# TASK INSTRUCTIONS
All of the data below should be printed again exactly, pictures excluded.

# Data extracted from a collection
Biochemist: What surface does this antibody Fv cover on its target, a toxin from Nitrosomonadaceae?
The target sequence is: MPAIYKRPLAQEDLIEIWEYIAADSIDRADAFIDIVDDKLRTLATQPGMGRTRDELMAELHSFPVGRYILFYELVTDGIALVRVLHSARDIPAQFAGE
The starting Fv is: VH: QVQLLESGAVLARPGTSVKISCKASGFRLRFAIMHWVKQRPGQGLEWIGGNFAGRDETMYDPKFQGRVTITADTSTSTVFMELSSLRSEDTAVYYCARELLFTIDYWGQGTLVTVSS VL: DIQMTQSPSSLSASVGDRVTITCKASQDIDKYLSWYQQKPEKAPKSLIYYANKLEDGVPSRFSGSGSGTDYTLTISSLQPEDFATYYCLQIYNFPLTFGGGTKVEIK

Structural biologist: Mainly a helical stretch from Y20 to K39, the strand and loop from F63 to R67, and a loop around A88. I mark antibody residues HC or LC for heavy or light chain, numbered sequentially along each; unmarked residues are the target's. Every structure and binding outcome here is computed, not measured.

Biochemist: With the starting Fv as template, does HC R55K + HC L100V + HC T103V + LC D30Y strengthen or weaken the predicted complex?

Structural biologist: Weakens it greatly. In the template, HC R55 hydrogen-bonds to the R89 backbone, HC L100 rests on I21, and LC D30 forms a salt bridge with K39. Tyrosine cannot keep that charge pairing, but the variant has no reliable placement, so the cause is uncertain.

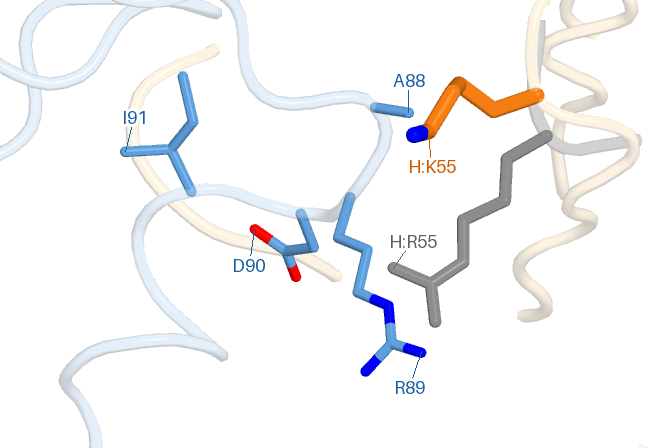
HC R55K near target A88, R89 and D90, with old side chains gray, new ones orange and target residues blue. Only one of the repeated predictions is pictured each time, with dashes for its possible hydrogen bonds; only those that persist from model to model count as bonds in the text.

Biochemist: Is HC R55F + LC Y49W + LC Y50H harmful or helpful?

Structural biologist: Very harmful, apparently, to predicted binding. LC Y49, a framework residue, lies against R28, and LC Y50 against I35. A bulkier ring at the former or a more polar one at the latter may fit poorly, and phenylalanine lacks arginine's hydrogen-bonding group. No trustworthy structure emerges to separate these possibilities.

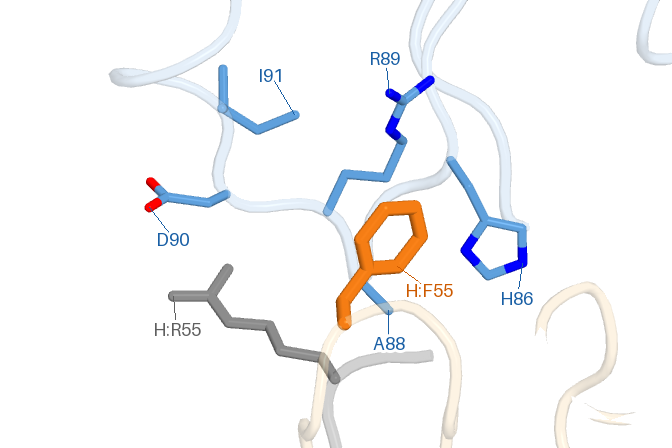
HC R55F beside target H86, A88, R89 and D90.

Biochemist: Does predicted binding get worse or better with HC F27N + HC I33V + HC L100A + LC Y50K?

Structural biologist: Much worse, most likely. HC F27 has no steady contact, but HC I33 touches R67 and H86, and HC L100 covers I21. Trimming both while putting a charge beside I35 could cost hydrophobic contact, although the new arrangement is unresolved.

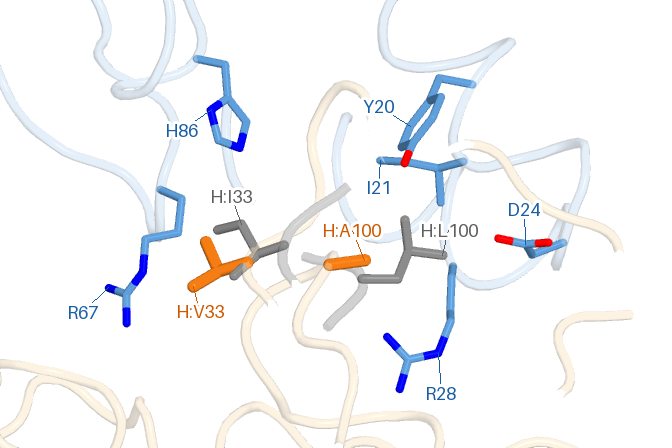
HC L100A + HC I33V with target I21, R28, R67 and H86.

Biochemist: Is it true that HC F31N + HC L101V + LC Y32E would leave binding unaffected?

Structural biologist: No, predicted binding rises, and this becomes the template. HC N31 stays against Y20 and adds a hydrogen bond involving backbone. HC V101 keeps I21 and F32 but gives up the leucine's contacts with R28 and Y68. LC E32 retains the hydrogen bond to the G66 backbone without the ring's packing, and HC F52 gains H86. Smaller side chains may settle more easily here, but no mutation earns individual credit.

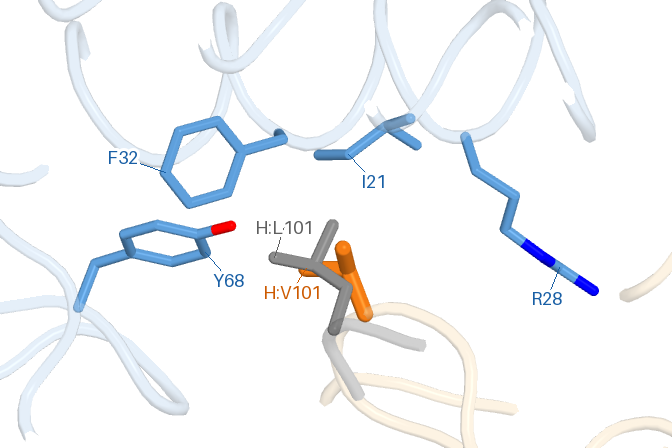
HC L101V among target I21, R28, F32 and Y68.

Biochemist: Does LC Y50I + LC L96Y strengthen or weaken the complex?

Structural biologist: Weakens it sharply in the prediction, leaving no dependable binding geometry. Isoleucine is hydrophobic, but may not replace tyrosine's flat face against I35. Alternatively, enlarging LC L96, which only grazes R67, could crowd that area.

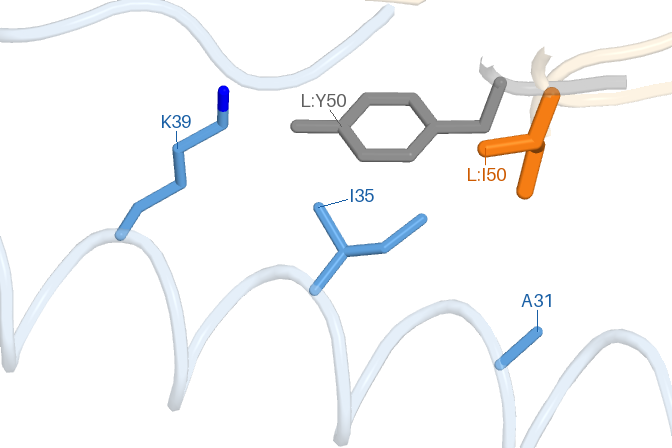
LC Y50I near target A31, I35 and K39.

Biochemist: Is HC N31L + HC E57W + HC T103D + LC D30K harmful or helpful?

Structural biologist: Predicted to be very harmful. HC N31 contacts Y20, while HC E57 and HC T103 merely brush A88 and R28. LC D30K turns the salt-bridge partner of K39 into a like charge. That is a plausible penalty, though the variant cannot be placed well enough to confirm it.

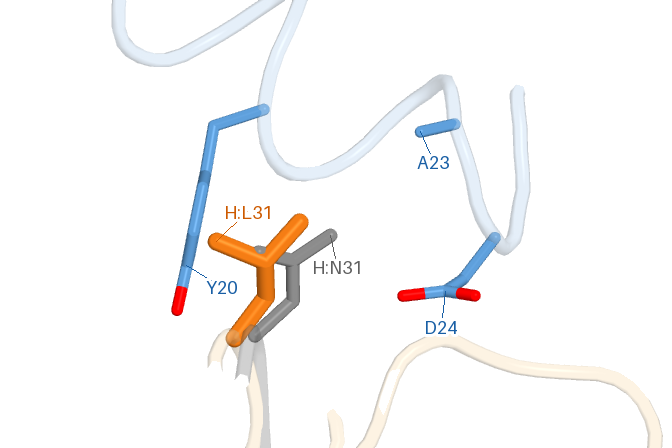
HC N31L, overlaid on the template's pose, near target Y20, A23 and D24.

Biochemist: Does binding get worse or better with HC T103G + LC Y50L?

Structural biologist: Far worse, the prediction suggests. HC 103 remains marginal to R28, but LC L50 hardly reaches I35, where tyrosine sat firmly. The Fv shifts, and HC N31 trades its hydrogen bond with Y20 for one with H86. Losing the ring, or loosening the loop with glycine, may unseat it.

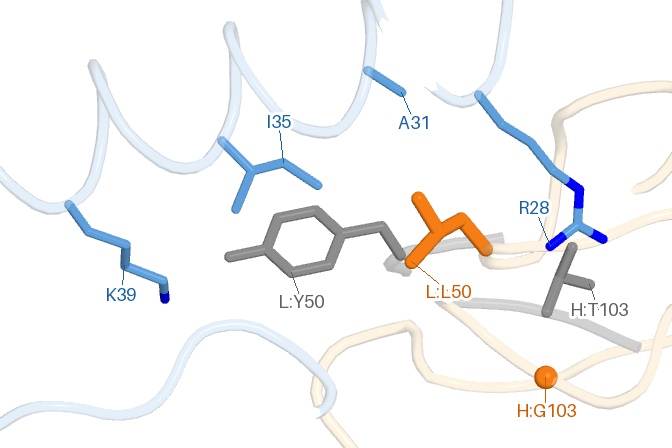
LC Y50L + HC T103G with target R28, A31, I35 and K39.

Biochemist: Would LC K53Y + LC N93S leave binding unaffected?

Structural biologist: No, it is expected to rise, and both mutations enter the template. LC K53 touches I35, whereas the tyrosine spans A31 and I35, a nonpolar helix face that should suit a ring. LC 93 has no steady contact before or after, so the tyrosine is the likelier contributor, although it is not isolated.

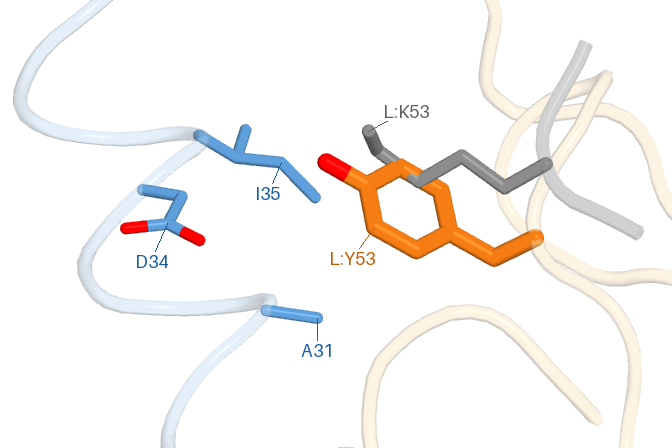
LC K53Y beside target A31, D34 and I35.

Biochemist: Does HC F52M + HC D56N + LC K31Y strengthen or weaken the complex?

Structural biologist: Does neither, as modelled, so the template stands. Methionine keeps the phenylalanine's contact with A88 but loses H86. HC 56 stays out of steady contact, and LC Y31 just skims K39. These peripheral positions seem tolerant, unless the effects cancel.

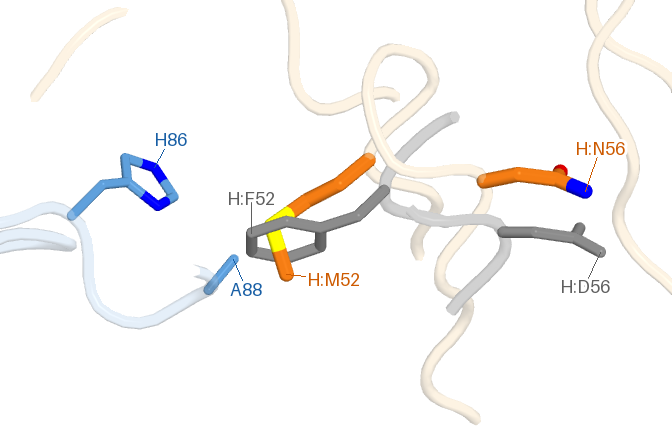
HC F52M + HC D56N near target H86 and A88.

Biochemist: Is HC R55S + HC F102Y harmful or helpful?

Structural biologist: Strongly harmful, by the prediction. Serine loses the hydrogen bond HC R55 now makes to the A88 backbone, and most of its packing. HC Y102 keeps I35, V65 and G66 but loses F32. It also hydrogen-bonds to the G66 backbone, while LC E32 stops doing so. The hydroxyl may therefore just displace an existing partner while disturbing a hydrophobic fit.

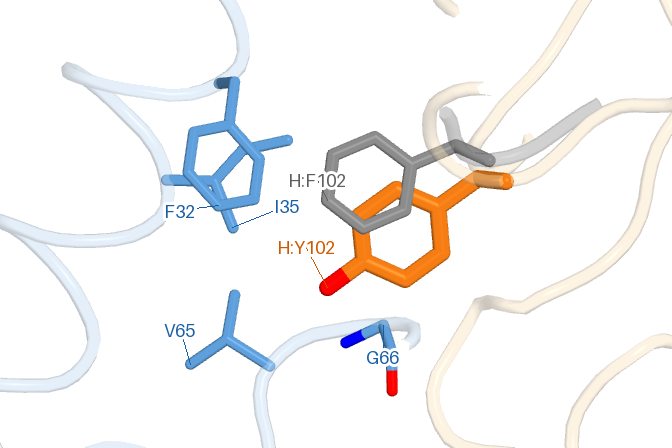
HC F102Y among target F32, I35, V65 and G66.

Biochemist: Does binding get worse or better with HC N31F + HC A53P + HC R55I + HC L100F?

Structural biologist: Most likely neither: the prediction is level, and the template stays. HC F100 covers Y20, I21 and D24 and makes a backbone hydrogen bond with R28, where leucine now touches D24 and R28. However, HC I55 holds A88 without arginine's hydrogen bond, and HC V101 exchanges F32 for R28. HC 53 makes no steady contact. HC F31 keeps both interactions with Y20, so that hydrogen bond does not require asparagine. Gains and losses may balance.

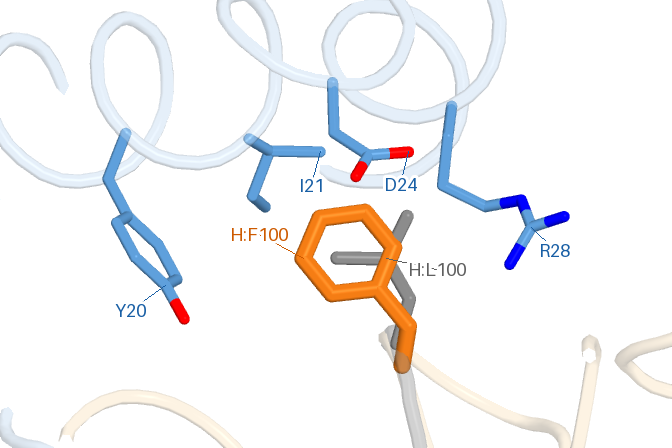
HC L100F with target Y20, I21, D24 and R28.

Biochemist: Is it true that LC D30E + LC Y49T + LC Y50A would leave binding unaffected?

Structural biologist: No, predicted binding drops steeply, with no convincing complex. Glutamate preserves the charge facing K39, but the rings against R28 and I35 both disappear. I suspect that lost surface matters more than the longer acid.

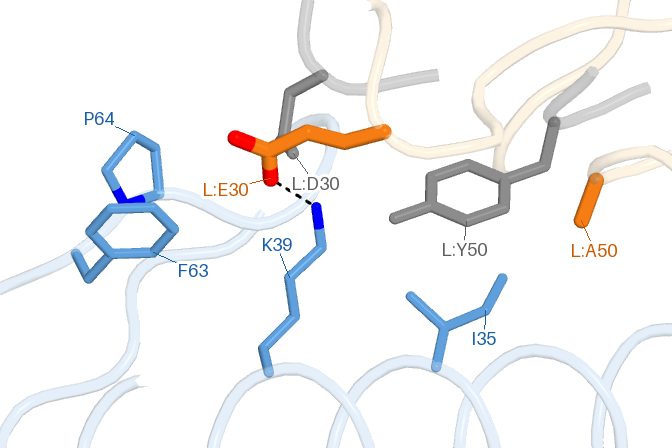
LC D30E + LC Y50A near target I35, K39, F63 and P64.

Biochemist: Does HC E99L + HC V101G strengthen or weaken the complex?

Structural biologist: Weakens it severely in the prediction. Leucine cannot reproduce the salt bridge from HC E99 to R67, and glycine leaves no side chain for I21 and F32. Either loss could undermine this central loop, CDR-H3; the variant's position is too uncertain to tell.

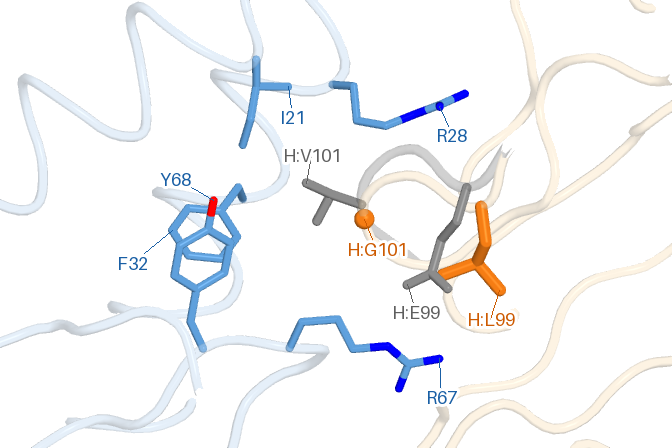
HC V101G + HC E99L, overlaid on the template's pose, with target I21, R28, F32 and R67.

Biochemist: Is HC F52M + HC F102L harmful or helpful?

# RESULT OF THIS EXERCISE
Biochemist: What surface does this antibody Fv cover on its target, a toxin from Nitrosomonadaceae?
The target sequence is: MPAIYKRPLAQEDLIEIWEYIAADSIDRADAFIDIVDDKLRTLATQPGMGRTRDELMAELHSFPVGRYILFYELVTDGIALVRVLHSARDIPAQFAGE
The starting Fv is: VH: QVQLLESGAVLARPGTSVKISCKASGFRLRFAIMHWVKQRPGQGLEWIGGNFAGRDETMYDPKFQGRVTITADTSTSTVFMELSSLRSEDTAVYYCARELLFTIDYWGQGTLVTVSS VL: DIQMTQSPSSLSASVGDRVTITCKASQDIDKYLSWYQQKPEKAPKSLIYYANKLEDGVPSRFSGSGSGTDYTLTISSLQPEDFATYYCLQIYNFPLTFGGGTKVEIK

Structural biologist: Mainly a helical stretch from Y20 to K39, the strand and loop from F63 to R67, and a loop around A88. I mark antibody residues HC or LC for heavy or light chain, numbered sequentially along each; unmarked residues are the target's. Every structure and binding outcome here is computed, not measured.

Biochemist: With the starting Fv as template, does HC R55K + HC L100V + HC T103V + LC D30Y strengthen or weaken the predicted complex?

Structural biologist: Weakens it greatly. In the template, HC R55 hydrogen-bonds to the R89 backbone, HC L100 rests on I21, and LC D30 forms a salt bridge with K39. Tyrosine cannot keep that charge pairing, but the variant has no reliable placement, so the cause is uncertain.

HC R55K near target A88, R89 and D90, with old side chains gray, new ones orange and target residues blue. Only one of the repeated predictions is pictured each time, with dashes for its possible hydrogen bonds; only those that persist from model to model count as bonds in the text.

Biochemist: Is HC R55F + LC Y49W + LC Y50H harmful or helpful?

Structural biologist: Very harmful, apparently, to predicted binding. LC Y49, a framework residue, lies against R28, and LC Y50 against I35. A bulkier ring at the former or a more polar one at the latter may fit poorly, and phenylalanine lacks arginine's hydrogen-bonding group. No trustworthy structure emerges to separate these possibilities.

HC R55F beside target H86, A88, R89 and D90.

Biochemist: Does predicted binding get worse or better with HC F27N + HC I33V + HC L100A + LC Y50K?

Structural biologist: Much worse, most likely. HC F27 has no steady contact, but HC I33 touches R67 and H86, and HC L100 covers I21. Trimming both while putting a charge beside I35 could cost hydrophobic contact, although the new arrangement is unresolved.

HC L100A + HC I33V with target I21, R28, R67 and H86.

Biochemist: Is it true that HC F31N + HC L101V + LC Y32E would leave binding unaffected?

Structural biologist: No, predicted binding rises, and this becomes the template. HC N31 stays against Y20 and adds a hydrogen bond involving backbone. HC V101 keeps I21 and F32 but gives up the leucine's contacts with R28 and Y68. LC E32 retains the hydrogen bond to the G66 backbone without the ring's packing, and HC F52 gains H86. Smaller side chains may settle more easily here, but no mutation earns individual credit.

HC L101V among target I21, R28, F32 and Y68.

Biochemist: Does LC Y50I + LC L96Y strengthen or weaken the complex?

Structural biologist: Weakens it sharply in the prediction, leaving no dependable binding geometry. Isoleucine is hydrophobic, but may not replace tyrosine's flat face against I35. Alternatively, enlarging LC L96, which only grazes R67, could crowd that area.

LC Y50I near target A31, I35 and K39.

Biochemist: Is HC N31L + HC E57W + HC T103D + LC D30K harmful or helpful?

Structural biologist: Predicted to be very harmful. HC N31 contacts Y20, while HC E57 and HC T103 merely brush A88 and R28. LC D30K turns the salt-bridge partner of K39 into a like charge. That is a plausible penalty, though the variant cannot be placed well enough to confirm it.

HC N31L, overlaid on the template's pose, near target Y20, A23 and D24.

Biochemist: Does binding get worse or better with HC T103G + LC Y50L?

Structural biologist: Far worse, the prediction suggests. HC 103 remains marginal to R28, but LC L50 hardly reaches I35, where tyrosine sat firmly. The Fv shifts, and HC N31 trades its hydrogen bond with Y20 for one with H86. Losing the ring, or loosening the loop with glycine, may unseat it.

LC Y50L + HC T103G with target R28, A31, I35 and K39.

Biochemist: Would LC K53Y + LC N93S leave binding unaffected?

Structural biologist: No, it is expected to rise, and both mutations enter the template. LC K53 touches I35, whereas the tyrosine spans A31 and I35, a nonpolar helix face that should suit a ring. LC 93 has no steady contact before or after, so the tyrosine is the likelier contributor, although it is not isolated.

LC K53Y beside target A31, D34 and I35.

Biochemist: Does HC F52M + HC D56N + LC K31Y strengthen or weaken the complex?

Structural biologist: Does neither, as modelled, so the template stands. Methionine keeps the phenylalanine's contact with A88 but loses H86. HC 56 stays out of steady contact, and LC Y31 just skims K39. These peripheral positions seem tolerant, unless the effects cancel.

HC F52M + HC D56N near target H86 and A88.

Biochemist: Is HC R55S + HC F102Y harmful or helpful?

Structural biologist: Strongly harmful, by the prediction. Serine loses the hydrogen bond HC R55 now makes to the A88 backbone, and most of its packing. HC Y102 keeps I35, V65 and G66 but loses F32. It also hydrogen-bonds to the G66 backbone, while LC E32 stops doing so. The hydroxyl may therefore just displace an existing partner while disturbing a hydrophobic fit.

HC F102Y among target F32, I35, V65 and G66.

Biochemist: Does binding get worse or better with HC N31F + HC A53P + HC R55I + HC L100F?

Structural biologist: Most likely neither: the prediction is level, and the template stays. HC F100 covers Y20, I21 and D24 and makes a backbone hydrogen bond with R28, where leucine now touches D24 and R28. However, HC I55 holds A88 without arginine's hydrogen bond, and HC V101 exchanges F32 for R28. HC 53 makes no steady contact. HC F31 keeps both interactions with Y20, so that hydrogen bond does not require asparagine. Gains and losses may balance.

HC L100F with target Y20, I21, D24 and R28.

Biochemist: Is it true that LC D30E + LC Y49T + LC Y50A would leave binding unaffected?

Structural biologist: No, predicted binding drops steeply, with no convincing complex. Glutamate preserves the charge facing K39, but the rings against R28 and I35 both disappear. I suspect that lost surface matters more than the longer acid.

LC D30E + LC Y50A near target I35, K39, F63 and P64.

Biochemist: Does HC E99L + HC V101G strengthen or weaken the complex?

Structural biologist: Weakens it severely in the prediction. Leucine cannot reproduce the salt bridge from HC E99 to R67, and glycine leaves no side chain for I21 and F32. Either loss could undermine this central loop, CDR-H3; the variant's position is too uncertain to tell.

HC V101G + HC E99L, overlaid on the template's pose, with target I21, R28, F32 and R67.

Biochemist: Is HC F52M + HC F102L harmful or helpful?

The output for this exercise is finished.